### Exercise
When you reach the line with "A: It is predicted to be tolerated, with" in the listing below, transcribe it and each line after it up to and including the line with "Q: And M12R", exactly and with nothing else.

....

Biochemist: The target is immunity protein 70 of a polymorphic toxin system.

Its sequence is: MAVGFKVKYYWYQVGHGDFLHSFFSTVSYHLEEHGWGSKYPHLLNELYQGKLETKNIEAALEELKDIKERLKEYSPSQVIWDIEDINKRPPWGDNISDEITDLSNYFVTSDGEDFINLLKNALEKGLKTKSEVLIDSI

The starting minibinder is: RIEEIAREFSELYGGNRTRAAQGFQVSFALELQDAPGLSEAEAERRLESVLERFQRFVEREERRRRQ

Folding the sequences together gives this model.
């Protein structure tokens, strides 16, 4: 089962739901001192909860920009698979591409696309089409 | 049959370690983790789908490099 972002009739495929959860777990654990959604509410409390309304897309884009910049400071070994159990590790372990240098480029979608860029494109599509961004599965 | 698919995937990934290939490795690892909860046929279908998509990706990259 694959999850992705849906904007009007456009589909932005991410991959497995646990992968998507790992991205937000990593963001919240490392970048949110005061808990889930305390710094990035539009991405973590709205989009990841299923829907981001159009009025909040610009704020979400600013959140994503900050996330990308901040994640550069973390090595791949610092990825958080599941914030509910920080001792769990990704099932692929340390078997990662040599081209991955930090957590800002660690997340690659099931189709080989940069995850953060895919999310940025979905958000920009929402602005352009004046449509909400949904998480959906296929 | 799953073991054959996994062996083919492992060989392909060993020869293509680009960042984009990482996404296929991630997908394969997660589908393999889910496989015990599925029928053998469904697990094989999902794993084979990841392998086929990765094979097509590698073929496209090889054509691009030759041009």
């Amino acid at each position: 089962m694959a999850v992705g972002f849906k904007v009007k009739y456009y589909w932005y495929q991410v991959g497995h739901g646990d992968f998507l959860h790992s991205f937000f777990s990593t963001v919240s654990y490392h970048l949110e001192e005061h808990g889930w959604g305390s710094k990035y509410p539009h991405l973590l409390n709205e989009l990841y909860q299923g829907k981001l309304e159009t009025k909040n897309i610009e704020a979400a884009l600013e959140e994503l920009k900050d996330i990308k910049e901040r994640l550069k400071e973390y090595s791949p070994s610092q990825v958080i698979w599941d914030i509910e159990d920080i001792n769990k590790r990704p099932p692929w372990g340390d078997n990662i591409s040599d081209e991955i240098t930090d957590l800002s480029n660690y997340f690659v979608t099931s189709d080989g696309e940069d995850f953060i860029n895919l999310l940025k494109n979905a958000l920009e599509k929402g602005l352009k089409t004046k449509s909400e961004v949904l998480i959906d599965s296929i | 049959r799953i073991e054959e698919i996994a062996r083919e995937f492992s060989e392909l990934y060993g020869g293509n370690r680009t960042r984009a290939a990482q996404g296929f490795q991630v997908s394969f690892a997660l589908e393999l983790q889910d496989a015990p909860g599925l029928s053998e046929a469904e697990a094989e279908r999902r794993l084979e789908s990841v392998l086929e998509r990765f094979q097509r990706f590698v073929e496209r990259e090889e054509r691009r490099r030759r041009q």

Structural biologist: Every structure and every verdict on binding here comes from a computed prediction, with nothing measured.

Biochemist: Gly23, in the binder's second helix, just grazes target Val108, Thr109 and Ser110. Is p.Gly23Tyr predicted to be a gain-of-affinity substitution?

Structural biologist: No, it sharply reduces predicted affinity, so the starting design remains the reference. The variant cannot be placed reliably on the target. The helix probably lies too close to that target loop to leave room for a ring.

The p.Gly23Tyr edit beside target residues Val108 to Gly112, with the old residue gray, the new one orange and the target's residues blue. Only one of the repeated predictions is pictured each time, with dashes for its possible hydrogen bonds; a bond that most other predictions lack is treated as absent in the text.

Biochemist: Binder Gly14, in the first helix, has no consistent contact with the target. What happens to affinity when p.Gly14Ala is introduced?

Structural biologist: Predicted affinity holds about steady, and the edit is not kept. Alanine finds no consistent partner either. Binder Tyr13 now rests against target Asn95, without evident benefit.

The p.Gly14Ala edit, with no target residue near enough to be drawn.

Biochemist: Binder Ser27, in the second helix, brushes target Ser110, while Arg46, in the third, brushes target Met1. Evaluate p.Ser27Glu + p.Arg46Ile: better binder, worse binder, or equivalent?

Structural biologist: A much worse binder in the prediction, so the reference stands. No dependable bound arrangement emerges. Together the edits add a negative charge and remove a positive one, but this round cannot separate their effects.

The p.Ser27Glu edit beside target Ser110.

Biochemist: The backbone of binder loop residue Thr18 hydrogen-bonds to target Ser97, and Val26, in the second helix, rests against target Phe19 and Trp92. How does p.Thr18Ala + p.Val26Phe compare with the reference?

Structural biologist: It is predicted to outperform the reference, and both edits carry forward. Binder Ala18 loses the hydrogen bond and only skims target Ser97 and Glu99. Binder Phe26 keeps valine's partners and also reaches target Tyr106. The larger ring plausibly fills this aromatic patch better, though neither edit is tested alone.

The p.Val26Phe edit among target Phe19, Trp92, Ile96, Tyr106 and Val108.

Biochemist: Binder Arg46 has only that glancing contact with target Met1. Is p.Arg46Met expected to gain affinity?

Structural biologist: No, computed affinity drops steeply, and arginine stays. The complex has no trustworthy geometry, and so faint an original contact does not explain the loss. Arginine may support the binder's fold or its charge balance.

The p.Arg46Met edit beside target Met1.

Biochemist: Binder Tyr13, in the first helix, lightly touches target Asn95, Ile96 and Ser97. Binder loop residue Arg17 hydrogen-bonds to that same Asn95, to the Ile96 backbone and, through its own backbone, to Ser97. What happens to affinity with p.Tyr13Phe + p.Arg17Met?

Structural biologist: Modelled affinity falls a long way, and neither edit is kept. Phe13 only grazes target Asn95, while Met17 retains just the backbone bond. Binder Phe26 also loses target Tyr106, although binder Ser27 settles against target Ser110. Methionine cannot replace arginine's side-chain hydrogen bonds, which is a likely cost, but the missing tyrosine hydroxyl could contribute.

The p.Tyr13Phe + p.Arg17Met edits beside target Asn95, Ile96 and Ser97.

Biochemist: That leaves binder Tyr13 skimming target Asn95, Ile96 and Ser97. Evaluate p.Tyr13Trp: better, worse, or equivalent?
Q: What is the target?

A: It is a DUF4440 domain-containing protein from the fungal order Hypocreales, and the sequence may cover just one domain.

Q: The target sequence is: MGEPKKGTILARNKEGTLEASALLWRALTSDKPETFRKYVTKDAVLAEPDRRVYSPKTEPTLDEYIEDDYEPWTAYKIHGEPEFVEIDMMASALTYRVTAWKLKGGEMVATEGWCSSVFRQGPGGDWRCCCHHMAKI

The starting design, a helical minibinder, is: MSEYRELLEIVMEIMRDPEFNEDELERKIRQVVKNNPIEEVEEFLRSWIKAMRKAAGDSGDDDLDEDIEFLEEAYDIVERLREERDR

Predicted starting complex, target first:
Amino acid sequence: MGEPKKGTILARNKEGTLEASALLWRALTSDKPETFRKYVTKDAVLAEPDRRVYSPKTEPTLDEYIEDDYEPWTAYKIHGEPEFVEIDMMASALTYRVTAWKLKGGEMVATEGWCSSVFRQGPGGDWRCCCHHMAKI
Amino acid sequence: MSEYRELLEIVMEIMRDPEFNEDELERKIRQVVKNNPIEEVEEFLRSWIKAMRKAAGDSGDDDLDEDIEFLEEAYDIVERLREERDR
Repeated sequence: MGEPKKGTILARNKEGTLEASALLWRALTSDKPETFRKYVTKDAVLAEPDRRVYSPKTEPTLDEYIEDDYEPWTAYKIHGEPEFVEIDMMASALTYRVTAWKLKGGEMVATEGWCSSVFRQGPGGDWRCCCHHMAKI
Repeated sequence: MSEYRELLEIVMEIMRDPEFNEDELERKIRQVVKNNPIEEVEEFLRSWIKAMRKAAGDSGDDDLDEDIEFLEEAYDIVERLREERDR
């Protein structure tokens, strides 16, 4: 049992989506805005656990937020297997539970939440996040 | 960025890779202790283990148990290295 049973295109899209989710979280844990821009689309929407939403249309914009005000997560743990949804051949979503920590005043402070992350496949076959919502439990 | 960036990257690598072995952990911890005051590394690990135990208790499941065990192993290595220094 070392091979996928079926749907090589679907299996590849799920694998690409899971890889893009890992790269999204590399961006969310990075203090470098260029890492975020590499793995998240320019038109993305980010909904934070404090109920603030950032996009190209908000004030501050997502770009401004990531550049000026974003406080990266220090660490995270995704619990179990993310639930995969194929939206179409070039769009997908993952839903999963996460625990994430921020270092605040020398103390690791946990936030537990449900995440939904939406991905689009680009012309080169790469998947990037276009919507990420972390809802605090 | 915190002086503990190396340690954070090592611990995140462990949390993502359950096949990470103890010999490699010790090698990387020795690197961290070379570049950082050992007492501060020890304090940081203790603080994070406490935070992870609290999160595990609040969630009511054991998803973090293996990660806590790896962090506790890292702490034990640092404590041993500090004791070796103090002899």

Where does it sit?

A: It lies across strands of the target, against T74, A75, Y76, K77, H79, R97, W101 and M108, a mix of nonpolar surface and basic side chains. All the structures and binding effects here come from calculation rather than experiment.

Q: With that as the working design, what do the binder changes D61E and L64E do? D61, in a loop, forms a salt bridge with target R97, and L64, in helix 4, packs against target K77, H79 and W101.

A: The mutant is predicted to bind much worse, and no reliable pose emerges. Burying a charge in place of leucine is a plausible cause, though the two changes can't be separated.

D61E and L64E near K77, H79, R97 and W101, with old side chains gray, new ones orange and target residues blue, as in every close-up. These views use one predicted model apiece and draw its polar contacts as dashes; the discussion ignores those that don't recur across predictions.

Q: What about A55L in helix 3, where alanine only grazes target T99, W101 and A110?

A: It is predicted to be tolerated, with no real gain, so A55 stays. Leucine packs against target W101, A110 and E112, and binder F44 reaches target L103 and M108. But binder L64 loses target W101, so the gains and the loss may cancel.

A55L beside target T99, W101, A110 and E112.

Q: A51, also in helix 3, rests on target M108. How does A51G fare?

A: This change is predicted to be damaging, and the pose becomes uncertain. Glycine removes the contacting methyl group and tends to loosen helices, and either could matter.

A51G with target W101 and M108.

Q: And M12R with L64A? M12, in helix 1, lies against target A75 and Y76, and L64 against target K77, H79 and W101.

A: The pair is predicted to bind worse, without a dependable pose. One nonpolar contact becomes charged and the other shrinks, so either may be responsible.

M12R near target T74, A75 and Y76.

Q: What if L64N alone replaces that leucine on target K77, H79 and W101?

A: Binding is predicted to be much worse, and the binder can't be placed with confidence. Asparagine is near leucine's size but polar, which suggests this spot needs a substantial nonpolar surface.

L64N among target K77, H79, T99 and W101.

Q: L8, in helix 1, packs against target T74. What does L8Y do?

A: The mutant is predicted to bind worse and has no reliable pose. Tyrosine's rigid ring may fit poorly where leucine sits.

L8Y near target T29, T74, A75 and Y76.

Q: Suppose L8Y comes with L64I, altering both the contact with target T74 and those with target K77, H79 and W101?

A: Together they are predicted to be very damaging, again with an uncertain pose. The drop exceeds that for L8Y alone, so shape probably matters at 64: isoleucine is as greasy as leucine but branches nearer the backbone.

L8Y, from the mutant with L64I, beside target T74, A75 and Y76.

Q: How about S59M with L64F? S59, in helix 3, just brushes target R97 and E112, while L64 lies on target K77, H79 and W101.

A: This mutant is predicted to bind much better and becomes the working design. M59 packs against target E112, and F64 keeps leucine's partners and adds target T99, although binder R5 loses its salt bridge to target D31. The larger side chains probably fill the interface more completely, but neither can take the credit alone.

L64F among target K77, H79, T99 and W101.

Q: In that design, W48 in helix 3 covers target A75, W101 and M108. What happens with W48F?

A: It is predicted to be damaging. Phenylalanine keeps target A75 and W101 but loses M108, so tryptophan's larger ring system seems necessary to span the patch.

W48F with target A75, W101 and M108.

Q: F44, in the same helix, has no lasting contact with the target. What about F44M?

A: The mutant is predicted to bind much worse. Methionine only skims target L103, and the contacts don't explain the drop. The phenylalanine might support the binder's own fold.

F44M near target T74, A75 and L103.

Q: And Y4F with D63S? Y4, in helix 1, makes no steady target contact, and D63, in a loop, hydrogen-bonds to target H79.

....

### Solved problem
A: It is predicted to be tolerated, with no real gain, so A55 stays. Leucine packs against target W101, A110 and E112, and binder F44 reaches target L103 and M108. But binder L64 loses target W101, so the gains and the loss may cancel.

A55L beside target T99, W101, A110 and E112.

Q: A51, also in helix 3, rests on target M108. How does A51G fare?

A: This change is predicted to be damaging, and the pose becomes uncertain. Glycine removes the contacting methyl group and tends to loosen helices, and either could matter.

A51G with target W101 and M108.

Q: And M12R with L64A? M12, in helix 1, lies against target A75 and Y76, and L64 against target K77, H79 and W101.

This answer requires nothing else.